Le 26 juin dernier, le président turc Recep Tayyip Erdogan a posé la première pierre de l’un des six ponts qui traversera le « Kanal Istanbul », qui reliera la mer de Marmara à la mer Noire du côté européen de la ville d’Istanbul. Long de 45 kilomètres, large de 275 mètres et d’une profondeur de 21 mètres, ce projet phare mis en avant par le chef de l’État depuis 2011 pourra accueillir les superpétroliers VLCC (Very Large Crude Cruisers), et devrait permettre de désengorger de 90 pour cent le détroit du Bosphore, selon Erdogan. Le chantier, au budget estimé à 15 milliards de dollars, est fortement critiqué par le maire d’Istanbul, Ekrem Imamoglu, du parti d’opposition de centre-droit CHP, qui craint pour l’approvisionnement en eau de la ville. Le canal sera en effet creusé dans une zone boisée, traversée par de nombreuses rivières connectées au réseau d’eau d’Istanbul depuis le XVIIe siècle.

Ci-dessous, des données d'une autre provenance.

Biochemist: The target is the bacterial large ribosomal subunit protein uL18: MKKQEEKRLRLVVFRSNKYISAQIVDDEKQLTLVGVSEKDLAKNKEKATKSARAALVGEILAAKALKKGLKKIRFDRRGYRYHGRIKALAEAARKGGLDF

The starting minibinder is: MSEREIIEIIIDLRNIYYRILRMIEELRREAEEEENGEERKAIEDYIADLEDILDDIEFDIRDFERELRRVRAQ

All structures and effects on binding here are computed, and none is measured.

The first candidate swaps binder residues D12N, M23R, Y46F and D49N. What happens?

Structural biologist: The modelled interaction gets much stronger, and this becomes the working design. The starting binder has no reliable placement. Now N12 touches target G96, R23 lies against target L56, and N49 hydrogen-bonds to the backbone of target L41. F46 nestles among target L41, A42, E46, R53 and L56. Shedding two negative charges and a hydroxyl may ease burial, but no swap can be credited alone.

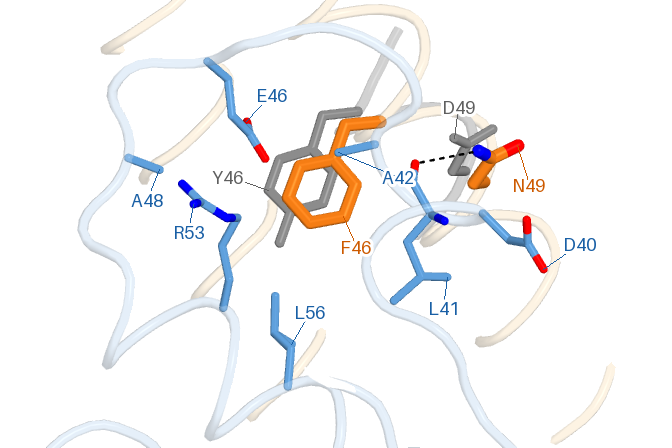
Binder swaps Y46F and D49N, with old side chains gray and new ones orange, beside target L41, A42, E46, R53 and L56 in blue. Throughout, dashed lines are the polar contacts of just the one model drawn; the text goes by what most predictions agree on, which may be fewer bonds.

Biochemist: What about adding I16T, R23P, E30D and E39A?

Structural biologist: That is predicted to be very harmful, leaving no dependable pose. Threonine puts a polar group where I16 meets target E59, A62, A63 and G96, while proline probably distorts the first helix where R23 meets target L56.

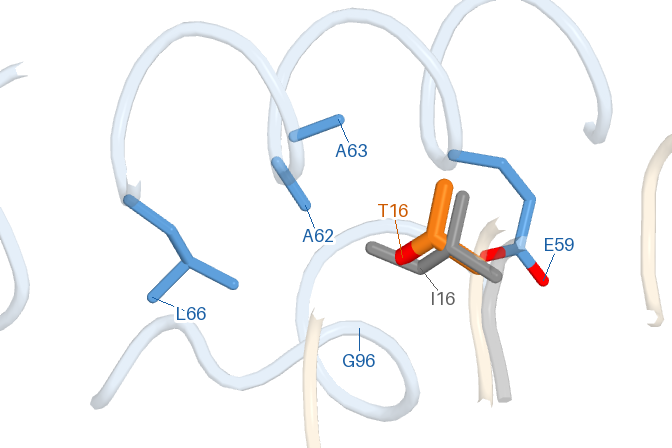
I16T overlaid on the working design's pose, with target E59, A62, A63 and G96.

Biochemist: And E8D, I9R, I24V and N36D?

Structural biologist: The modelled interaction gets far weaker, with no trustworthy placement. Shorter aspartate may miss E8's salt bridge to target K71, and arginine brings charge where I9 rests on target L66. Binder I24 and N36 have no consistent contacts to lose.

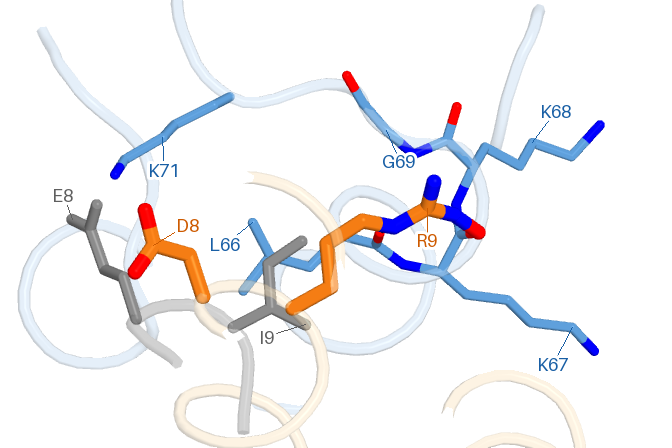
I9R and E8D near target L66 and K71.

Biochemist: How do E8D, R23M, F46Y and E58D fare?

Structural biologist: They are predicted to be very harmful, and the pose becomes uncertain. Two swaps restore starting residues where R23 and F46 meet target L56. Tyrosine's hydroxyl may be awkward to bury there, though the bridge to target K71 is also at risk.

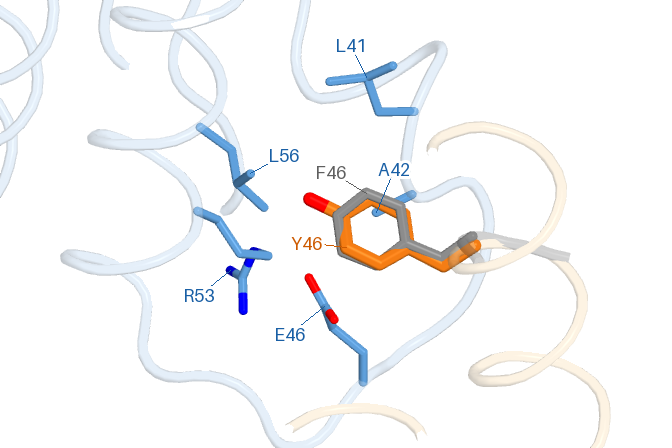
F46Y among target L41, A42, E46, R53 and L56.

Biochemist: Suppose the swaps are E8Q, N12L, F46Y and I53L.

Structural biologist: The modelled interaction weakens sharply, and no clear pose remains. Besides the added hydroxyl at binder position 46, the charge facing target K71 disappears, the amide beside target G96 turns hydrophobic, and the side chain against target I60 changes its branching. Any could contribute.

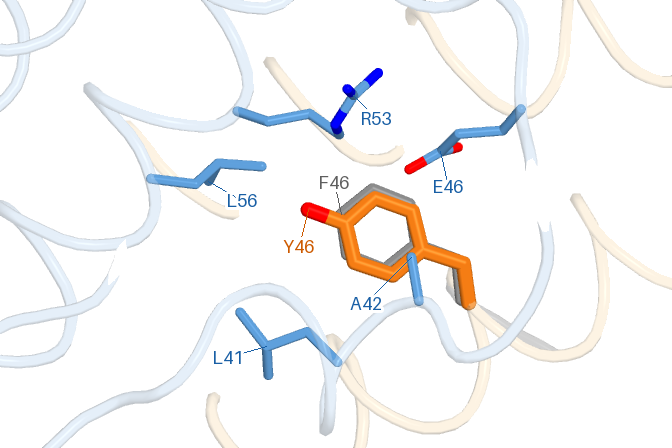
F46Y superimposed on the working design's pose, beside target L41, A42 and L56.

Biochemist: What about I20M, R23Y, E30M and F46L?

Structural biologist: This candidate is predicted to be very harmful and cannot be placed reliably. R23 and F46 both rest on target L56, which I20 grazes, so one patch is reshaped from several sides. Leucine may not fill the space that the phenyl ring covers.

Par ailleurs, les scientifiques soutiennent que le canal pourrait aspirer les eaux polluées de la mer Noire jusque dans la mer de Marmara. Selon Erdogan, en évitant que les navires ne stationnent devant le Bosphore avant de l’emprunter, le canal permettrait de réduire les épisodes de prolifération en mer de Marmara, sous l’effet combiné de la pollution et du changement climatique, d’une mousse visqueuse régulièrement observée ces dernières années.

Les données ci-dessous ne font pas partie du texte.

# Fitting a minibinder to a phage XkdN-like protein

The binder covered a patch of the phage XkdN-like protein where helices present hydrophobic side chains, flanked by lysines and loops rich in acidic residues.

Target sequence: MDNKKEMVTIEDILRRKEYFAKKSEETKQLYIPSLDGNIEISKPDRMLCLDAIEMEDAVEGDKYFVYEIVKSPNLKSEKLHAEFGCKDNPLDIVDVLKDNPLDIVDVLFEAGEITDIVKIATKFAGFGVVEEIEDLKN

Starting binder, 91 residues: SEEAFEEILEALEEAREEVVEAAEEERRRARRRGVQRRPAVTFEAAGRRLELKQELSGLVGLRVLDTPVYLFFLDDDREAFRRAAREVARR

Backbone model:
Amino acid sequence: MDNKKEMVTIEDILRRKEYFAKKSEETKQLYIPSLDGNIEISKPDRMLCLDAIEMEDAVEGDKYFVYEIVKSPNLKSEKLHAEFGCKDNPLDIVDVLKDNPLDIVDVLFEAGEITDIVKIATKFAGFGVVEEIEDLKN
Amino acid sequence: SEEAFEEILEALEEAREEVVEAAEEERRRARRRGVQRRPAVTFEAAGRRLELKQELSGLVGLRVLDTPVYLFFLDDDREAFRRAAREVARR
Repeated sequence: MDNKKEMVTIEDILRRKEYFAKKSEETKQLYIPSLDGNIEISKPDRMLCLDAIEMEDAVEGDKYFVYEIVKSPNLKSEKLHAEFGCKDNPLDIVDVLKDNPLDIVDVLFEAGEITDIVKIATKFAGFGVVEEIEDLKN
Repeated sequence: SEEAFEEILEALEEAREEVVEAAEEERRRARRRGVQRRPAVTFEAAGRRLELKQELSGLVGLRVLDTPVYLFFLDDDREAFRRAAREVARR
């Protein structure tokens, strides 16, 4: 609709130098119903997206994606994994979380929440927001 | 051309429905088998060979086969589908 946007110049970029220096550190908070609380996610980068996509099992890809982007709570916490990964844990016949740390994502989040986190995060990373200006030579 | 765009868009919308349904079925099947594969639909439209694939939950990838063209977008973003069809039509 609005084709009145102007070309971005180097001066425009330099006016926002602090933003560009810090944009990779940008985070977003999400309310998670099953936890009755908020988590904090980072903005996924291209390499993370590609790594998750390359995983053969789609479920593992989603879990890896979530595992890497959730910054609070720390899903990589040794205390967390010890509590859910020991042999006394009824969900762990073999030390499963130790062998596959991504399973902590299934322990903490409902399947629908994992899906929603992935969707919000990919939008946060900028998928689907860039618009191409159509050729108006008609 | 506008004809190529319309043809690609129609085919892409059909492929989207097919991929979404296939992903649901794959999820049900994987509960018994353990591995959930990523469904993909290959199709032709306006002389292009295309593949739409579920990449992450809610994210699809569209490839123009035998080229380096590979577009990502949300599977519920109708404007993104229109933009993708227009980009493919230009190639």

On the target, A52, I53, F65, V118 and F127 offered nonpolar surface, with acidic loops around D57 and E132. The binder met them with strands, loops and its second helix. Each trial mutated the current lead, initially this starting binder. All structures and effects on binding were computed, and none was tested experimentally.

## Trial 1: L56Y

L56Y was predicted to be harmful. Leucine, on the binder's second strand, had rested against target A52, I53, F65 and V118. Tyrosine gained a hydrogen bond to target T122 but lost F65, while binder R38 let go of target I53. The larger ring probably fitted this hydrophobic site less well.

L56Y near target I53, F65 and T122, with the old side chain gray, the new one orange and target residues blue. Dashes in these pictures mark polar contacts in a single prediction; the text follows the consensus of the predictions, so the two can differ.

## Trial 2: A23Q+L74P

Les détracteurs évoquent aussi la question de la rentabilité d’un tel équipement : en effet, une baisse continuelle du trafic dans le Bosphore a été observée. D’autant que la taxe dont il faudra s’acquitter pour emprunter le Kanal Istanbul pourrait freiner les armateurs : s’il présente des risques, le passage par le Bosphore, lui, devrait rester gratuit.